5. The discussions leading up to the decision to withhold life-sustaining therapies should be clearly documented in the case records, to ensure transparency and to avoid future misunderstandings. Such documentation should mention the persons who participated in the decision-making process and the treatments withheld or withdrawn.

6. The overall responsibility for the decision rests with the attending physician/intensivist of the patient, who must ensure that all members of the caregiver team including the medical and nursing staff agree with and follow the same approach to the care of the patient.

7. If the capable patient or family consistently desires that life support be withdrawn, in situations in which the physician considers aggressive treatment nonbeneficial, the treating team is ethically bound to consider withdrawal within the limits of existing laws.

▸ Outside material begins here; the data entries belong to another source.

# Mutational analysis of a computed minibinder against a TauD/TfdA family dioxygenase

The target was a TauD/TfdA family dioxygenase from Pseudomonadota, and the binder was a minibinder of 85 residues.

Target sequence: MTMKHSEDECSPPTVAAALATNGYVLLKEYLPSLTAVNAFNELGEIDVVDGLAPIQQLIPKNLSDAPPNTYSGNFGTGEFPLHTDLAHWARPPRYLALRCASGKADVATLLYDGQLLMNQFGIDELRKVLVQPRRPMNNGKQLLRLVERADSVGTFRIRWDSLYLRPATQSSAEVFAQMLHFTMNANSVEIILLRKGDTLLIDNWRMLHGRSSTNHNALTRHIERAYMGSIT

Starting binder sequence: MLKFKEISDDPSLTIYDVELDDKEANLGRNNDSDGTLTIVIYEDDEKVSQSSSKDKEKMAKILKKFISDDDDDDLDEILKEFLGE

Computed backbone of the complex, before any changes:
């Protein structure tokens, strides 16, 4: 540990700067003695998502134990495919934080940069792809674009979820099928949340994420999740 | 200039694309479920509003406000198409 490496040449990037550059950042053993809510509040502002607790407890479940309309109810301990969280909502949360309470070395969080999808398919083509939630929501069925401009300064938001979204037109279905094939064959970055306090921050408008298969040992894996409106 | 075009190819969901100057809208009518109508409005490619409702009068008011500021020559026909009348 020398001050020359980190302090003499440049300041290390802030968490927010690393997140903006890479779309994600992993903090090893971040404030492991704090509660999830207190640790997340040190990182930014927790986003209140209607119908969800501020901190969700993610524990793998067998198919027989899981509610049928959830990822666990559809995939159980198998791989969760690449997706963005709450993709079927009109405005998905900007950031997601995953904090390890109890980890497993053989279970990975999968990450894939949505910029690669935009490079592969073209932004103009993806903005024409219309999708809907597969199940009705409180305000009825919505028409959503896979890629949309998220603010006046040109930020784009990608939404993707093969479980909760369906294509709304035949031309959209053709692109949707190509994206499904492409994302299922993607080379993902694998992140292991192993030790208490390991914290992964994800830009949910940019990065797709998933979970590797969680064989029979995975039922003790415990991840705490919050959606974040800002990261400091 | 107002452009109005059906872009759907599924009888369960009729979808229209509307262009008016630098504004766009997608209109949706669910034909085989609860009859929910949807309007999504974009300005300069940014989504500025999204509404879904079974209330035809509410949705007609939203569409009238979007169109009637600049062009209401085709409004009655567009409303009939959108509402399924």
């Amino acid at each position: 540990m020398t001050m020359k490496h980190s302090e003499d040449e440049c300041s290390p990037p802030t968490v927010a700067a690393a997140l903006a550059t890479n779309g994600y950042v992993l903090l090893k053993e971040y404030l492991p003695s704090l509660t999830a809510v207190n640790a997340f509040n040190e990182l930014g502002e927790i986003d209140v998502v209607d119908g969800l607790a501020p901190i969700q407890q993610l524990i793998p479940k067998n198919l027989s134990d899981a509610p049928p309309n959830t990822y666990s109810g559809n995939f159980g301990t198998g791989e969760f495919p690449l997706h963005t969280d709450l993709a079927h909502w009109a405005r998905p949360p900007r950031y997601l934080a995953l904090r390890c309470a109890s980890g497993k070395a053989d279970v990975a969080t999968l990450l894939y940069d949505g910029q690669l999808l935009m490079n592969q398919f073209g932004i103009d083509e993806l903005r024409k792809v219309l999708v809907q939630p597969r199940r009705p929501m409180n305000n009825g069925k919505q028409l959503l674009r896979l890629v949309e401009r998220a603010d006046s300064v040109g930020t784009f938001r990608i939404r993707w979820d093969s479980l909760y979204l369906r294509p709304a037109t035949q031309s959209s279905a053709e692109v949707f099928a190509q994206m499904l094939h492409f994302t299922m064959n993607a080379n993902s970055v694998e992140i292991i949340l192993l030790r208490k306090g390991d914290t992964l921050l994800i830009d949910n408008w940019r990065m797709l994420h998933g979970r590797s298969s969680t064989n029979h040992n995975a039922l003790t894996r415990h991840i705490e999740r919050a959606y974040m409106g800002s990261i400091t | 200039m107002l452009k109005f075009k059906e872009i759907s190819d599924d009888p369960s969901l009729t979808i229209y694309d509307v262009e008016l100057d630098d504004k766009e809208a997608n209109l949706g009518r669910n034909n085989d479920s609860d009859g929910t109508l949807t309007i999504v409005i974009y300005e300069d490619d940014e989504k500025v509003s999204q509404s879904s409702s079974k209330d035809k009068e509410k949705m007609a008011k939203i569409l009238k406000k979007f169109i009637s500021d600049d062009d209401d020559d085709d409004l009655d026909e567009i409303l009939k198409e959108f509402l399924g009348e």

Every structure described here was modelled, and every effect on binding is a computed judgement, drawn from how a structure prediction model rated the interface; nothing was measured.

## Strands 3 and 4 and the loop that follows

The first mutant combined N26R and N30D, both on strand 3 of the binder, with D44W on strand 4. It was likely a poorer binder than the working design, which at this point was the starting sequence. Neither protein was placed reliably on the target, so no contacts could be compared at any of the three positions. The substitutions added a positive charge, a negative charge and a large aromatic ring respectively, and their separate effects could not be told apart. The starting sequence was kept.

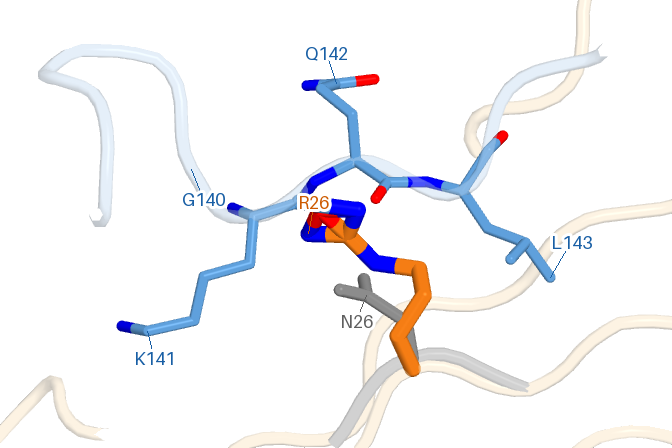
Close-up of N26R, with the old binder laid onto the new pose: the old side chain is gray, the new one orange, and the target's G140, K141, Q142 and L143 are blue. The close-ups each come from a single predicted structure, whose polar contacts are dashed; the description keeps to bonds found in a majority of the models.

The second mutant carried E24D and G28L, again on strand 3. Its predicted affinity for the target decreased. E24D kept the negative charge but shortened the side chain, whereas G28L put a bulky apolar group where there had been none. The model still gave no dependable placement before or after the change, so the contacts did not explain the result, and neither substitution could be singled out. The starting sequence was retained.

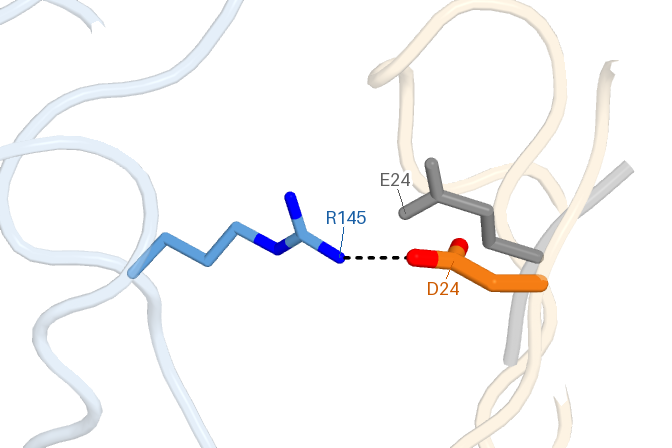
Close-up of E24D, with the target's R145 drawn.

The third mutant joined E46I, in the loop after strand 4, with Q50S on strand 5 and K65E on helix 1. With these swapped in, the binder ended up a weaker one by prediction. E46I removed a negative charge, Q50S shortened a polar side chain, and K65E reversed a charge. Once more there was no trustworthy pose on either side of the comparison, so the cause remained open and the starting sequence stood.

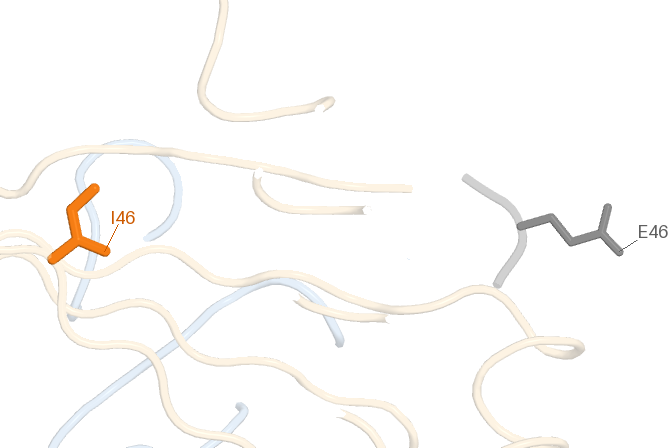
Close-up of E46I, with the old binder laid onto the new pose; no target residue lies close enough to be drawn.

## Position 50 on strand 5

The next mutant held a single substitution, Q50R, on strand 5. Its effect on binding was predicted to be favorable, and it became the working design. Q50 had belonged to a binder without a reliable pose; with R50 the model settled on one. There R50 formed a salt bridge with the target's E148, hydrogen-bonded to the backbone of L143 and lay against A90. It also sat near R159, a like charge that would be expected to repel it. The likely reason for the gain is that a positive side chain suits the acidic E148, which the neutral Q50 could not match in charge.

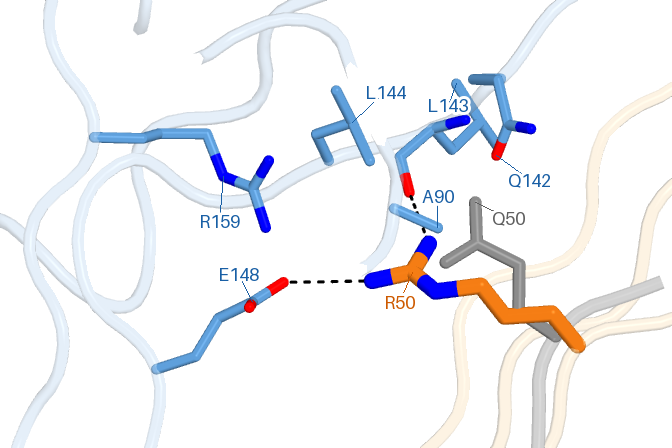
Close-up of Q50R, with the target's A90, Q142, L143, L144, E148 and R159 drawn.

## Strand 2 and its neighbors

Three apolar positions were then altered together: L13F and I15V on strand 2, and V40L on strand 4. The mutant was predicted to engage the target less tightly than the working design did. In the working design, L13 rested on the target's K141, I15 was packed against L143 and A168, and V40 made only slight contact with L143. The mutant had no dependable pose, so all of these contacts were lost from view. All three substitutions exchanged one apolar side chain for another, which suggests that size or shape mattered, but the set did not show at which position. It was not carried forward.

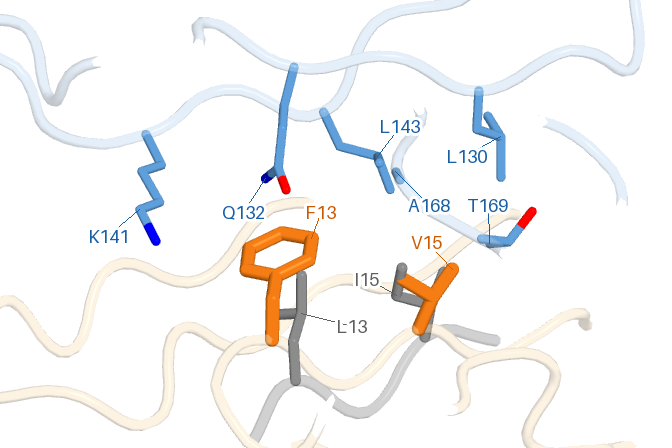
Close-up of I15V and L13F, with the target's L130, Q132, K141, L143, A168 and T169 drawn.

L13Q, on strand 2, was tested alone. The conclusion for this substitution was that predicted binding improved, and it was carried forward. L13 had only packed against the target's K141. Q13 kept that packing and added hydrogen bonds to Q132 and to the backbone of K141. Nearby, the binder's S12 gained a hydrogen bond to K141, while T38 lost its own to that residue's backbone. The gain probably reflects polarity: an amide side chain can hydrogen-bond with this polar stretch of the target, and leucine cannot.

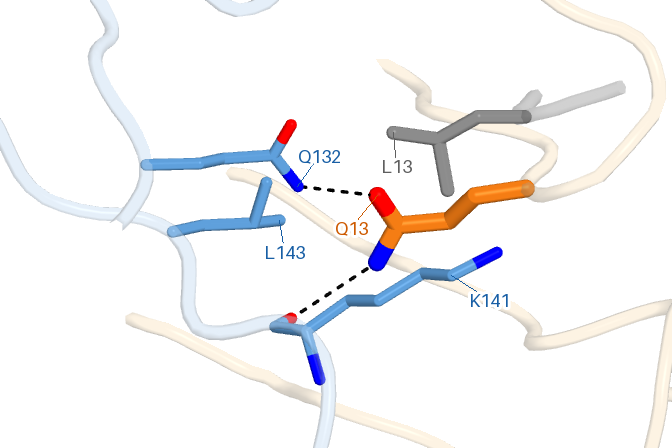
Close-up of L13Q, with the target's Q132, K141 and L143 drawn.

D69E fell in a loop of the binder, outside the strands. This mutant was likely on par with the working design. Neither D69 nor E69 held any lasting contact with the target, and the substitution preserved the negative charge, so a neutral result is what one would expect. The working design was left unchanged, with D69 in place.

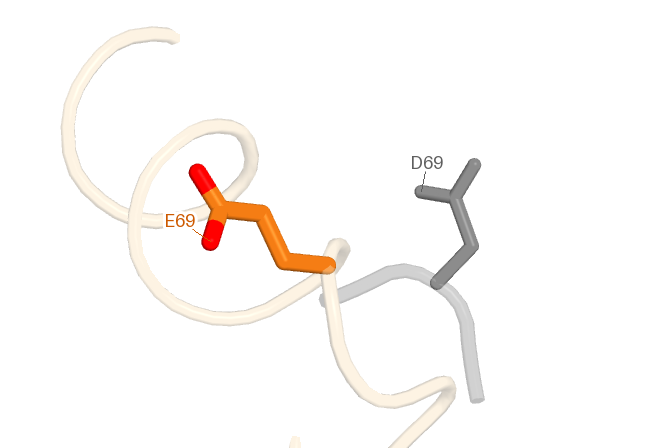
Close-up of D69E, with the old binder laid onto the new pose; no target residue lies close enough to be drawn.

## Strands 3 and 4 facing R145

8. In the event of withdrawal or withholding of support, it is the physician’s obligation to provide compassionate and effective palliative care to the patient as well as attend to the emotional needs of the family.

ABSTRACT

46. Limitation and withdrawal of intensive therapy at the end of life: practices in intensive care units in Mumbai, India. Kapadia F, Singh M, Divatia J, et al. Crit Care Med. 2005 Jun;33(6):1272-5.

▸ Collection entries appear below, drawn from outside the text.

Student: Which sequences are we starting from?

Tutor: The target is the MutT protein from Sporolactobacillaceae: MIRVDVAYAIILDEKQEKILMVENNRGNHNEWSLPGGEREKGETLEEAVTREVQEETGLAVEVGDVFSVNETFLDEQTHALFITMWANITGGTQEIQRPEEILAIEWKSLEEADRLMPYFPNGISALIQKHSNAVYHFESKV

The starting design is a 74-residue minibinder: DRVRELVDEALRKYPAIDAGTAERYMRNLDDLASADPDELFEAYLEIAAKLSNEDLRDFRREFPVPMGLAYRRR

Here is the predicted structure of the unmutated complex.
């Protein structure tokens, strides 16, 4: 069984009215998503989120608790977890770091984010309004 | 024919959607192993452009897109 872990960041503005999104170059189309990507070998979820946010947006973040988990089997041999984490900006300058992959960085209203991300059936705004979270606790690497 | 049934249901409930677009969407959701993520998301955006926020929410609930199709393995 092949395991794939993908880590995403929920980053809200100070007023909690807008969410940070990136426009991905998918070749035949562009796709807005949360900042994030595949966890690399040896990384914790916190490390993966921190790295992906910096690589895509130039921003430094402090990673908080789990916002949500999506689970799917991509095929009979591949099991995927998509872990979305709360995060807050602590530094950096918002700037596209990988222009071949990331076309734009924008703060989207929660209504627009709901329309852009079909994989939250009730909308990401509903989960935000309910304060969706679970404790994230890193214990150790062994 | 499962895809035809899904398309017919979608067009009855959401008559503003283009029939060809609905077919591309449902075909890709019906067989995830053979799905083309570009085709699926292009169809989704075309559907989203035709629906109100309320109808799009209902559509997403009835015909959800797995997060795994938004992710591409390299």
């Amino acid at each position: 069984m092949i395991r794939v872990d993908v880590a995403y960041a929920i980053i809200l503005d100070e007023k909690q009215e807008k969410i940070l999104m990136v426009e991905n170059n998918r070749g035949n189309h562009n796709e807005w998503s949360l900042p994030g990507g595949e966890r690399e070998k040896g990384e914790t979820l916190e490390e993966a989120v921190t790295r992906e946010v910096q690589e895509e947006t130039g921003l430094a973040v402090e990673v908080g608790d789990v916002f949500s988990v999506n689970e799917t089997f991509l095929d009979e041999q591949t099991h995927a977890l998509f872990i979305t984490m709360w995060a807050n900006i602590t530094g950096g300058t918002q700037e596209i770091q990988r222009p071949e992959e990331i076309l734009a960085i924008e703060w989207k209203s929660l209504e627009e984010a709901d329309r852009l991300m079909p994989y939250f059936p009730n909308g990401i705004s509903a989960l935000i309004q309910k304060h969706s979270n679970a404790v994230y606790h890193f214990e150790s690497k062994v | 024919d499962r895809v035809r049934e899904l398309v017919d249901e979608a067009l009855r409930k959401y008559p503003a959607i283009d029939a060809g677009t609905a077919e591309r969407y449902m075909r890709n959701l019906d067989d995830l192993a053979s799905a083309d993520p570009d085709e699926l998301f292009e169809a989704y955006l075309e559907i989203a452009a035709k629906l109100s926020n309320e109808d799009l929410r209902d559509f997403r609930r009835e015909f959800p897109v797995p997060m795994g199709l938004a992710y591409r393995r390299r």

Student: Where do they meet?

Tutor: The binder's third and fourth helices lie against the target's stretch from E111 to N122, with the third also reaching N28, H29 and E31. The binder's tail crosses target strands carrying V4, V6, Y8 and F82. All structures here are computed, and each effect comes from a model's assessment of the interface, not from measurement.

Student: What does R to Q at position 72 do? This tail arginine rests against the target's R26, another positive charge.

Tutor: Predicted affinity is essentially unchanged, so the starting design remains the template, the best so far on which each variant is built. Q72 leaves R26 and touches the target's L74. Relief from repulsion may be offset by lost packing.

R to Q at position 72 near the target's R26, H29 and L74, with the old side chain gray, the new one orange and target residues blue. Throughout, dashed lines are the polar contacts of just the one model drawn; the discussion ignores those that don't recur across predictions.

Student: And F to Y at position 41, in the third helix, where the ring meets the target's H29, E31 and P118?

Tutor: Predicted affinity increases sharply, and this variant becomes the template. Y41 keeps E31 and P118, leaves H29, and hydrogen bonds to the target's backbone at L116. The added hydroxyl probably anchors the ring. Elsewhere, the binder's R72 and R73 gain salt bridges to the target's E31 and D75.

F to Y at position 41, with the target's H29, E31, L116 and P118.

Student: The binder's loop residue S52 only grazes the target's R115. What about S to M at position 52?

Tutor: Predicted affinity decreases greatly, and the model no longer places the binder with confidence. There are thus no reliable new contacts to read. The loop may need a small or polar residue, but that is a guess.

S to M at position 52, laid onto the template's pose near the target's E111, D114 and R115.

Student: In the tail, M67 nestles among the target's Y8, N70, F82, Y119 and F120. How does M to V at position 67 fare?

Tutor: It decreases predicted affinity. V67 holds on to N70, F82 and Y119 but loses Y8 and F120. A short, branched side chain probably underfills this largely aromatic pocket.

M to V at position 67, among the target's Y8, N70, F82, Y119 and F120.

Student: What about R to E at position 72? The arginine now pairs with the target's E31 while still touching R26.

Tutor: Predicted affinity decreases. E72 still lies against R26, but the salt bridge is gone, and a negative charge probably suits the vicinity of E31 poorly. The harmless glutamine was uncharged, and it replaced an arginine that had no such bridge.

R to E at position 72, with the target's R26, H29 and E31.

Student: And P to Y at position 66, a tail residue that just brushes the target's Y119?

Objective : To describe the practices in intensive care units in Mumbai hospitals regarding limitation and withdrawal of care at the end of life. Design: Review of prospectively collected data. Settings : Intensive care units of four major hospitals (two private tertiary referral general hospitals, one mixed public and private cancer referral hospital, and one large public hospital). Patients : Hospital and intensive care unit patients who died during the study period. Intervention : None. Measurements and main results : We measured the percentage of hospital deaths occurring inside and outside intensive care units and the incidence of withholding intubation, withholding other therapy, and withdrawing therapy for deaths in the intensive care unit. The proportion of hospital deaths that occurred in an intensive care unit was 14% in the cancer hospital, 23% in the public hospital, and 58-73% in the two private
hospitals (chi-square test for trends, p < .0001). Of the 143 deaths that occurred in intensive care unit, limitation of care occurred in 49 patients. Twenty-five percent of these patients were not intubated terminally, 67% were initially intubated and ventilated but failed to recover and subsequently had no further escalation of therapy, and 8% had withdrawal of therapy. Therapy was limited in 19% of deaths in the public hospital intensive care unit (odds ratio, 0.44; 95% confidence interval, 0.2-0.97) vs. 40%, 41%, and 50% of deaths in the other three intensive care units. Conclusions: Therapy is limited in a significant proportion of intensive care unit patients. Significant differences in the practice of limitation of therapy exist between public and private hospitals. Lack of access to a limited number of intensive care unit beds, especially in the public hospital, may constitute implicit limitation of care.